━━━━━ Given information
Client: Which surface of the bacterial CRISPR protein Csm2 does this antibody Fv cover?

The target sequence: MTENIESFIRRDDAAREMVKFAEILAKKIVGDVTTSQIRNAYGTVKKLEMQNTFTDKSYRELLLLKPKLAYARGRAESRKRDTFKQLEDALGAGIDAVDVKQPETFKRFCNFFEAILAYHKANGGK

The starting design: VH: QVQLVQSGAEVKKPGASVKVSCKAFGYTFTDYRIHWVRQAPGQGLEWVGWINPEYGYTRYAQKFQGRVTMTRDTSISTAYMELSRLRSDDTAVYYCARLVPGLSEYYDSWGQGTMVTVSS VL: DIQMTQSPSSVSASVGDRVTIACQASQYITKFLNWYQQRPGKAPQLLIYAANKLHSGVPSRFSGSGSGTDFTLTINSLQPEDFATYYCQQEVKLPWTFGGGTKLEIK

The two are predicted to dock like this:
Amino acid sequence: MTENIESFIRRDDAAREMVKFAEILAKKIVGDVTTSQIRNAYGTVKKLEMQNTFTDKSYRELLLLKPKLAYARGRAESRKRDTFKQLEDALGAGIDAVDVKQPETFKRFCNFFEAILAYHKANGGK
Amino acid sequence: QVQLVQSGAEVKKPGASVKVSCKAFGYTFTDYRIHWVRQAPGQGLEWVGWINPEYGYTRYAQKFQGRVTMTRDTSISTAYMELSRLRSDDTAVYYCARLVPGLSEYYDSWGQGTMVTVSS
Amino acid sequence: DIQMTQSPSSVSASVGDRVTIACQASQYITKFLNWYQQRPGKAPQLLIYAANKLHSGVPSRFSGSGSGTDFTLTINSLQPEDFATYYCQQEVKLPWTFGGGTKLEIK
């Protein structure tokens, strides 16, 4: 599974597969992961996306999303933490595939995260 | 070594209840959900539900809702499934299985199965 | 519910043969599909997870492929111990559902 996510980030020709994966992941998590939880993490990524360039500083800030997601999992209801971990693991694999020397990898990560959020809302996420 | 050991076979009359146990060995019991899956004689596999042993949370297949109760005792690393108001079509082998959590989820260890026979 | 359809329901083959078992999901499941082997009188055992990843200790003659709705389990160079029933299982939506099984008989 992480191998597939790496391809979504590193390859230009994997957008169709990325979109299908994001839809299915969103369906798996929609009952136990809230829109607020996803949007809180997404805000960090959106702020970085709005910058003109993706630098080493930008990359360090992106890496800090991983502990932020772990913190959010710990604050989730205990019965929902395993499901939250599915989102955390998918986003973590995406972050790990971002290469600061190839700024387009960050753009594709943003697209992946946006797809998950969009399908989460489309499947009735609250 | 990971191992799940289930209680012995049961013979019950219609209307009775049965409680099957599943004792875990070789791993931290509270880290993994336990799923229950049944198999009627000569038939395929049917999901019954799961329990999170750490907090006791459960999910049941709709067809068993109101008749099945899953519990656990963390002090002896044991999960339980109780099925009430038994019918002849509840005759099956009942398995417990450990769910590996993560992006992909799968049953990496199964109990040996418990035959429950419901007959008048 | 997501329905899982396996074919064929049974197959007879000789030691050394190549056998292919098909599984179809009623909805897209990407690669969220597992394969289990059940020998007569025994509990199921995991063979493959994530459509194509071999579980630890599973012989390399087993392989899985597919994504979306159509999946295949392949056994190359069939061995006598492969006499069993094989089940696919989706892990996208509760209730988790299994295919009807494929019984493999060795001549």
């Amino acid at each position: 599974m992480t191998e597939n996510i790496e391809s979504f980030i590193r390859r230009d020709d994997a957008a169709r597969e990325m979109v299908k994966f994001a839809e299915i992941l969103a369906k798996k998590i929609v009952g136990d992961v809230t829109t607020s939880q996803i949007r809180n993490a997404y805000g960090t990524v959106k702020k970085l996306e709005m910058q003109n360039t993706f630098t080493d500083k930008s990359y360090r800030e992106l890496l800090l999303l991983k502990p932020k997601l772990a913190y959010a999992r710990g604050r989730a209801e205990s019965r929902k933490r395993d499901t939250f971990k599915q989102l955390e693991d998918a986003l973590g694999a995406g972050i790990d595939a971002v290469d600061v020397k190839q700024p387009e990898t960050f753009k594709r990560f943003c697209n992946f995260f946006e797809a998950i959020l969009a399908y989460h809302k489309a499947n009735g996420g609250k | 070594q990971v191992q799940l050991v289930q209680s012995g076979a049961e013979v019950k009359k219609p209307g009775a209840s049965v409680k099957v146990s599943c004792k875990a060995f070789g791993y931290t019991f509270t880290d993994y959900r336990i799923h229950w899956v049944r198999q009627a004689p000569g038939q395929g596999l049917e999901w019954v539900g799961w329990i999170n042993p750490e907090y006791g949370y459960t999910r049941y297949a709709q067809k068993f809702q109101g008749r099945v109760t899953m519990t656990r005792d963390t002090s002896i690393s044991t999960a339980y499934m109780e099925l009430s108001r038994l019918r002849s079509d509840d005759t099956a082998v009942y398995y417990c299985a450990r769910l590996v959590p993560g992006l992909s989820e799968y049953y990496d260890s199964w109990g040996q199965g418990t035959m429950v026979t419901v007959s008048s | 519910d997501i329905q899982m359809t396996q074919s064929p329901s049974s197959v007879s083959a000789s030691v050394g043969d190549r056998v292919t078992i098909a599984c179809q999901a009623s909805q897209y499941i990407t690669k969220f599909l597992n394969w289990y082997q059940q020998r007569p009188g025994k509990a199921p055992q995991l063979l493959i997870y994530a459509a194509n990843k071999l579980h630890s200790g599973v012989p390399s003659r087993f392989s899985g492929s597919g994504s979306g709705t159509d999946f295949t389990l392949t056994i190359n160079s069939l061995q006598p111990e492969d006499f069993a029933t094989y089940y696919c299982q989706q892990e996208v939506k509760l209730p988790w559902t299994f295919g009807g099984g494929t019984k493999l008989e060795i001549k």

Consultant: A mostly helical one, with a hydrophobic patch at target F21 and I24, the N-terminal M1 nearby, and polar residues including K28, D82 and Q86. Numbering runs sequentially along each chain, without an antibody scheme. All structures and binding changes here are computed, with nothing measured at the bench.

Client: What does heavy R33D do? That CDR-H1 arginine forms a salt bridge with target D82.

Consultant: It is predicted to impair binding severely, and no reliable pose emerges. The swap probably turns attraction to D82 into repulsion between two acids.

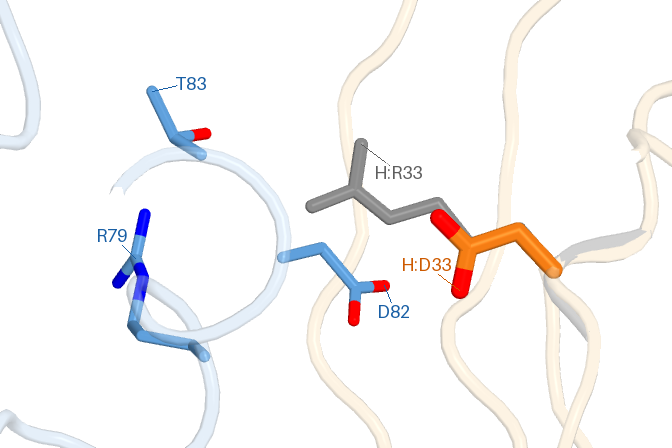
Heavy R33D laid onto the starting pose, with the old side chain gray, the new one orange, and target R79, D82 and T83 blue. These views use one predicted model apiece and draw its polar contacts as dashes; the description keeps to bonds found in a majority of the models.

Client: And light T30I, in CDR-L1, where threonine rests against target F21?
━━━━━━━━━━
--- Exercise description ---
Transcribe, word for word, every line from the one containing "Heavy R33D laid" through the final line of the entries, and nothing else.

--- Answer space ---
Heavy R33D laid onto the starting pose, with the old side chain gray, the new one orange, and target R79, D82 and T83 blue. These views use one predicted model apiece and draw its polar contacts as dashes; the description keeps to bonds found in a majority of the models.

Client: And light T30I, in CDR-L1, where threonine rests against target F21?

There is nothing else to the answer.